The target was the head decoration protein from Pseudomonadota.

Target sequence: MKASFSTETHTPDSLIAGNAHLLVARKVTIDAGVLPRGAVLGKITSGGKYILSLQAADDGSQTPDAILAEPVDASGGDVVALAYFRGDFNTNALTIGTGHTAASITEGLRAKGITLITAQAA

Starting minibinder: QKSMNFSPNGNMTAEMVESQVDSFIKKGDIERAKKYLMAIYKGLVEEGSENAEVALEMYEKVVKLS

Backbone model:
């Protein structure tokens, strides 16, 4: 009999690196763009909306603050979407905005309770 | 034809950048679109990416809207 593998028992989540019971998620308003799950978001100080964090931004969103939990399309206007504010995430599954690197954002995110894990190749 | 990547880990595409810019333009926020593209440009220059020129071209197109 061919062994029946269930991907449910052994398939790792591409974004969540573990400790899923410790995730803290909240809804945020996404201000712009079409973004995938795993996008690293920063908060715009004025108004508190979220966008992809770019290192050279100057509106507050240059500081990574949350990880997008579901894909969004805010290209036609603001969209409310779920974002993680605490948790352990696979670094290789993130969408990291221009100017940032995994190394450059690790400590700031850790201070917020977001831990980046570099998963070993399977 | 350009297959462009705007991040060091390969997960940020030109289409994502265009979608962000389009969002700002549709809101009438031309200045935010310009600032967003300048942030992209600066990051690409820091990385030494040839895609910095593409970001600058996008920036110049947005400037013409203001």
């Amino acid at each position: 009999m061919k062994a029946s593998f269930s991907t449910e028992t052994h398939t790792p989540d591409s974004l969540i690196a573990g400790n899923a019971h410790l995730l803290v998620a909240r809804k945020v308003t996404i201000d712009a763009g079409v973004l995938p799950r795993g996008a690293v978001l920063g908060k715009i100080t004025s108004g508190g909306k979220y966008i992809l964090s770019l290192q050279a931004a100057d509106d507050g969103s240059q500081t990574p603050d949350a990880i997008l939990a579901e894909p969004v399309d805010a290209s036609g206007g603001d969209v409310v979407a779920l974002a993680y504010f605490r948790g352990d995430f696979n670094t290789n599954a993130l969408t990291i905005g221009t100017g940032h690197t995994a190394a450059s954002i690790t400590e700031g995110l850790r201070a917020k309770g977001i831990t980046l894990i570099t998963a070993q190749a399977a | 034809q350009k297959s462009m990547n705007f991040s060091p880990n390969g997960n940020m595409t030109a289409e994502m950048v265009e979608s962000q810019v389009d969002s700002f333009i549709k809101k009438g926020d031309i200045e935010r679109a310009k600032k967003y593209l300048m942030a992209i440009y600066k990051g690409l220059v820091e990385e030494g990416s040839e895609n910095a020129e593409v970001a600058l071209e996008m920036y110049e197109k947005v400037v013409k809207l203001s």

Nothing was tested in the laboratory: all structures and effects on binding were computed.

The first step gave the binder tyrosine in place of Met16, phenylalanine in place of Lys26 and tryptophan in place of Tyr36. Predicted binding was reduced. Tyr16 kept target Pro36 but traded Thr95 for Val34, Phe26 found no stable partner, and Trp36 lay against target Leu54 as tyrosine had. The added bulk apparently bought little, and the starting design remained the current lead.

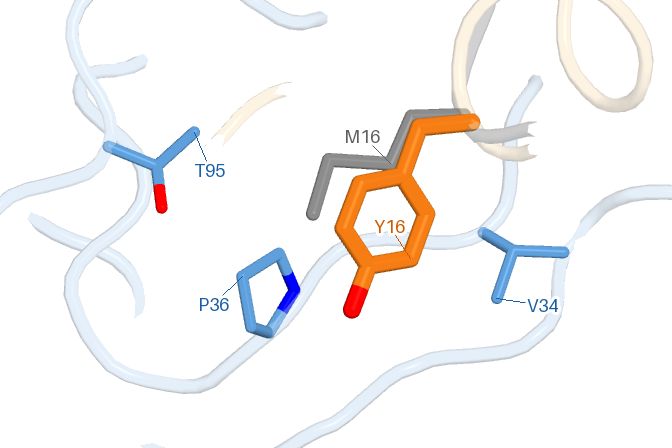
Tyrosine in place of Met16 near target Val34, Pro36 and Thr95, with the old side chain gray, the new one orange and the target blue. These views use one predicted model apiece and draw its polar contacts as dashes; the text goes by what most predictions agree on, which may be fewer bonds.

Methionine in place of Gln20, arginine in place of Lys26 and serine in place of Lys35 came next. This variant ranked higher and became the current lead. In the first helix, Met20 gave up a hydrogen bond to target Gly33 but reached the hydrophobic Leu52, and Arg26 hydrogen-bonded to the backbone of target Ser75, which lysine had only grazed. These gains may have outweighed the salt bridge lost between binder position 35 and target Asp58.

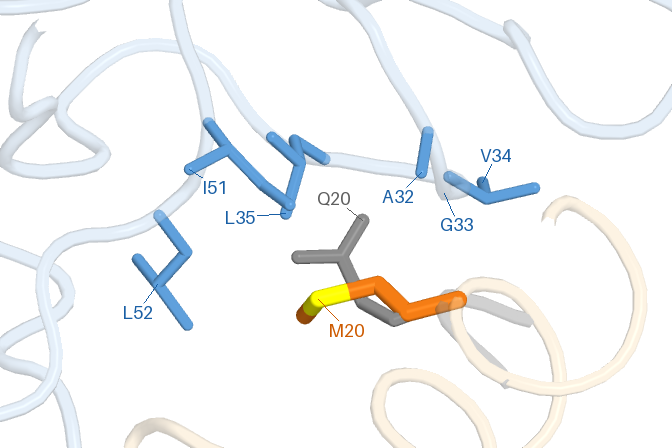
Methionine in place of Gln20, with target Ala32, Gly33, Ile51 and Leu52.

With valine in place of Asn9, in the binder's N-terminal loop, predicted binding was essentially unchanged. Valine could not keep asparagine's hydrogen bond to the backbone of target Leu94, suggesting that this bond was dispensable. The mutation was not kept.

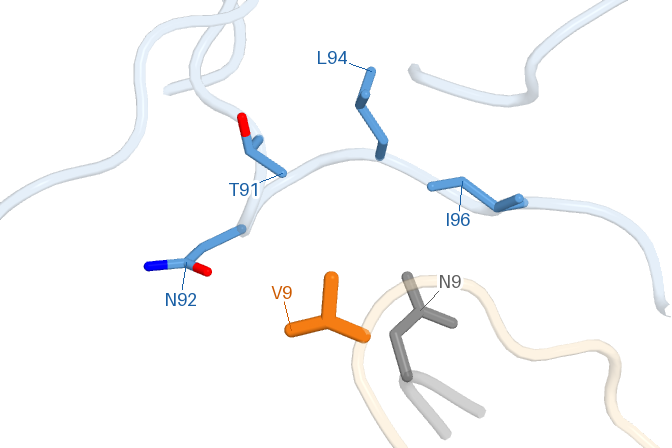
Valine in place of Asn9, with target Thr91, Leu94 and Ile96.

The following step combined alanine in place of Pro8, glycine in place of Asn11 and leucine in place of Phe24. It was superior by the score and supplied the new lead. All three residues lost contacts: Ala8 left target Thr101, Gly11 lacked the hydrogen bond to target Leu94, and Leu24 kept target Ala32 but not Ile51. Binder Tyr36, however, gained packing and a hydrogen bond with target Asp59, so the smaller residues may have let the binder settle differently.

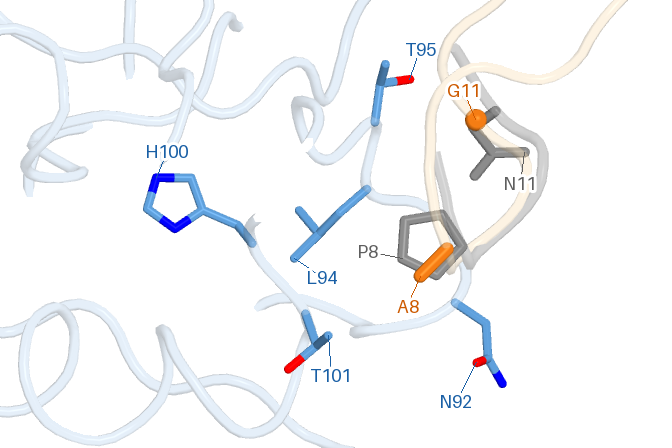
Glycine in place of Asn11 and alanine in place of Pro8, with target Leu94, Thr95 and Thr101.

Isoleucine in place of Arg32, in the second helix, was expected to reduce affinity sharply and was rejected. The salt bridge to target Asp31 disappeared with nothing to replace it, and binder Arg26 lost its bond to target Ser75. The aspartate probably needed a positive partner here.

· · · ·

» Task directions:
Each line above that includes the word "binding" is to be copied.

» Response:
Nothing was tested in the laboratory: all structures and effects on binding were computed.
The first step gave the binder tyrosine in place of Met16, phenylalanine in place of Lys26 and tryptophan in place of Tyr36. Predicted binding was reduced. Tyr16 kept target Pro36 but traded Thr95 for Val34, Phe26 found no stable partner, and Trp36 lay against target Leu54 as tyrosine had. The added bulk apparently bought little, and the starting design remained the current lead.
With valine in place of Asn9, in the binder's N-terminal loop, predicted binding was essentially unchanged. Valine could not keep asparagine's hydrogen bond to the backbone of target Leu94, suggesting that this bond was dispensable. The mutation was not kept.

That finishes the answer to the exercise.